Desde el aeropuerto de Múnich Franz Josef Strauss, la forma más económica de llegar al centro es la S-Bahn. Las líneas S1 y S8 conectan la terminal con la estación central (Hauptbahnhof) y con Marienplatz en unos cuarenta a cuarenta y cinco minutos. Las dos recorren el mismo trayecto por lados opuestos del anillo, así que lo práctico es subirse a la primera que salga sin darle más vueltas.

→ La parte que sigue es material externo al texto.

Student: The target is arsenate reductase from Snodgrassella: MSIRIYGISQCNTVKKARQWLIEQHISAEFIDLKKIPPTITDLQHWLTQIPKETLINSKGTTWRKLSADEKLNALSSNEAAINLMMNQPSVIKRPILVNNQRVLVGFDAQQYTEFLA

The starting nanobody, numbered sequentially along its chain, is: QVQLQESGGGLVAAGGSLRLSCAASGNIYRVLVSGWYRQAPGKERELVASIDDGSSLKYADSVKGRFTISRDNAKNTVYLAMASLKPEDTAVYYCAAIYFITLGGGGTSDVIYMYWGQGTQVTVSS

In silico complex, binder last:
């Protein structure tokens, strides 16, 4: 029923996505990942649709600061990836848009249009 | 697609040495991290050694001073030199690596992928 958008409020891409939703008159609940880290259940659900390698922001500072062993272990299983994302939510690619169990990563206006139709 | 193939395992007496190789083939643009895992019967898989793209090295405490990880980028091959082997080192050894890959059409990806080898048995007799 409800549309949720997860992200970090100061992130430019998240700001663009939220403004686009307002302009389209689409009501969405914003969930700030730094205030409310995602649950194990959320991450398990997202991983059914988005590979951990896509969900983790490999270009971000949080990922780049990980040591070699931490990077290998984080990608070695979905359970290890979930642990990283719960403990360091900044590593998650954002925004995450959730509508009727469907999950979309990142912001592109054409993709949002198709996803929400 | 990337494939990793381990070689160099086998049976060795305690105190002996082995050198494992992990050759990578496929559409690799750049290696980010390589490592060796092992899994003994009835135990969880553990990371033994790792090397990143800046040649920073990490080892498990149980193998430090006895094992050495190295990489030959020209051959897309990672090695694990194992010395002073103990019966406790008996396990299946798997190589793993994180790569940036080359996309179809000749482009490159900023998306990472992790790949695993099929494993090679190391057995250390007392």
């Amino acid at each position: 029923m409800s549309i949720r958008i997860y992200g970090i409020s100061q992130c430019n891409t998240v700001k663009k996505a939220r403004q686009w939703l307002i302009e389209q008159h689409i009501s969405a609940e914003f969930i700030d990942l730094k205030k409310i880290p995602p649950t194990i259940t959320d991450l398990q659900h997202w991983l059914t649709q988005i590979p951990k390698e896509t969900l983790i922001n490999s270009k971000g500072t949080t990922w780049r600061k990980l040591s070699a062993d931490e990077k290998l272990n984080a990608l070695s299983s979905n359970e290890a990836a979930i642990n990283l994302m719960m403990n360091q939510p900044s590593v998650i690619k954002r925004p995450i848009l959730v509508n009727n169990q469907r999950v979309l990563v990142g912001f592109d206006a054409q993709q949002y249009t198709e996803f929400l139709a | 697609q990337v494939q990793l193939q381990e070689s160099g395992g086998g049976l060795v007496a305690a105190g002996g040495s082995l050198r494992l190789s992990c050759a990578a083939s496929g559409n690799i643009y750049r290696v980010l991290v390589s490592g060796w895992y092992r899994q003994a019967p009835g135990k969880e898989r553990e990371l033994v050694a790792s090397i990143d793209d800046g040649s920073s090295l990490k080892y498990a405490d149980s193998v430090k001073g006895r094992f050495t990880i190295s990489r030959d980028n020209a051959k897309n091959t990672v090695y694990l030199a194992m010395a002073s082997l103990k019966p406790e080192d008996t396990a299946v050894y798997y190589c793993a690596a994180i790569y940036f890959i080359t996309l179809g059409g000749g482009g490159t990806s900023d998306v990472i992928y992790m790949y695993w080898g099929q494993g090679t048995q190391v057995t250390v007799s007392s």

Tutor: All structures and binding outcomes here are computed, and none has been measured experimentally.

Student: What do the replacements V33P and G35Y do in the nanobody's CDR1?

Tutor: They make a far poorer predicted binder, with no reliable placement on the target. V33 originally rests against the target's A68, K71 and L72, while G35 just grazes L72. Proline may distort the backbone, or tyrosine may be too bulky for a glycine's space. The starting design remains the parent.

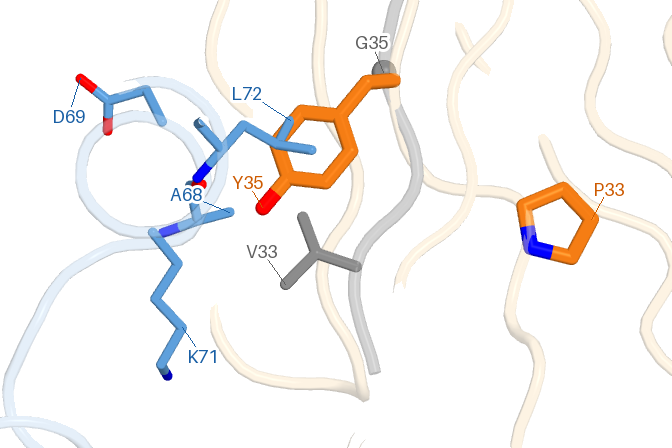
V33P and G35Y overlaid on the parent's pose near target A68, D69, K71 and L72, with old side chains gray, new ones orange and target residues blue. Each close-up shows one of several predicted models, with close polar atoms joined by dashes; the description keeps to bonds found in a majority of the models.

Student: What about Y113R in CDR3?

Ya en la ciudad, el transporte público es excelente y muy integrado: el U-Bahn, la S-Bahn, los tranvías y los autobuses comparten billete y cubren todos los puntos de interés. Aun así, la Altstadt se disfruta sobre todo a pie, porque sus plazas, iglesias y mercados están concentrados y aparecen al doblar cada esquina.

Dónde alojarse

Dormir en la Altstadt te pone en pleno centro, a pasos de Marienplatz, el Viktualienmarkt y las grandes cervecerías; es la zona más cómoda si no quieres depender del transporte. Maxvorstadt, el barrio universitario y de museos, combina ambiente tranquilo con la cercanía de las Pinakotheken y buena conexión con el centro. Y Schwabing, junto al Englischer Garten, conserva su aire bohemio, con calles arboladas, vida de barrio y precios algo más suaves que el núcleo más turístico.

Qué ver y hacer

El recorrido empieza casi siempre en Marienplatz, donde el Glockenspiel del Nuevo Ayuntamiento pone en movimiento sus figuras a horas fijas. A pocos pasos queda el Viktualienmarkt, mercado de productos frescos con puestos de comida y su jardín de cerveza, una buena parada para hacer un alto. El Englischer Garten, uno de los parques urbanos más grandes de Europa, invita a pasear, ver a los surfistas de la ola del Eisbach y sentarse en una de sus cervecerías al aire libre.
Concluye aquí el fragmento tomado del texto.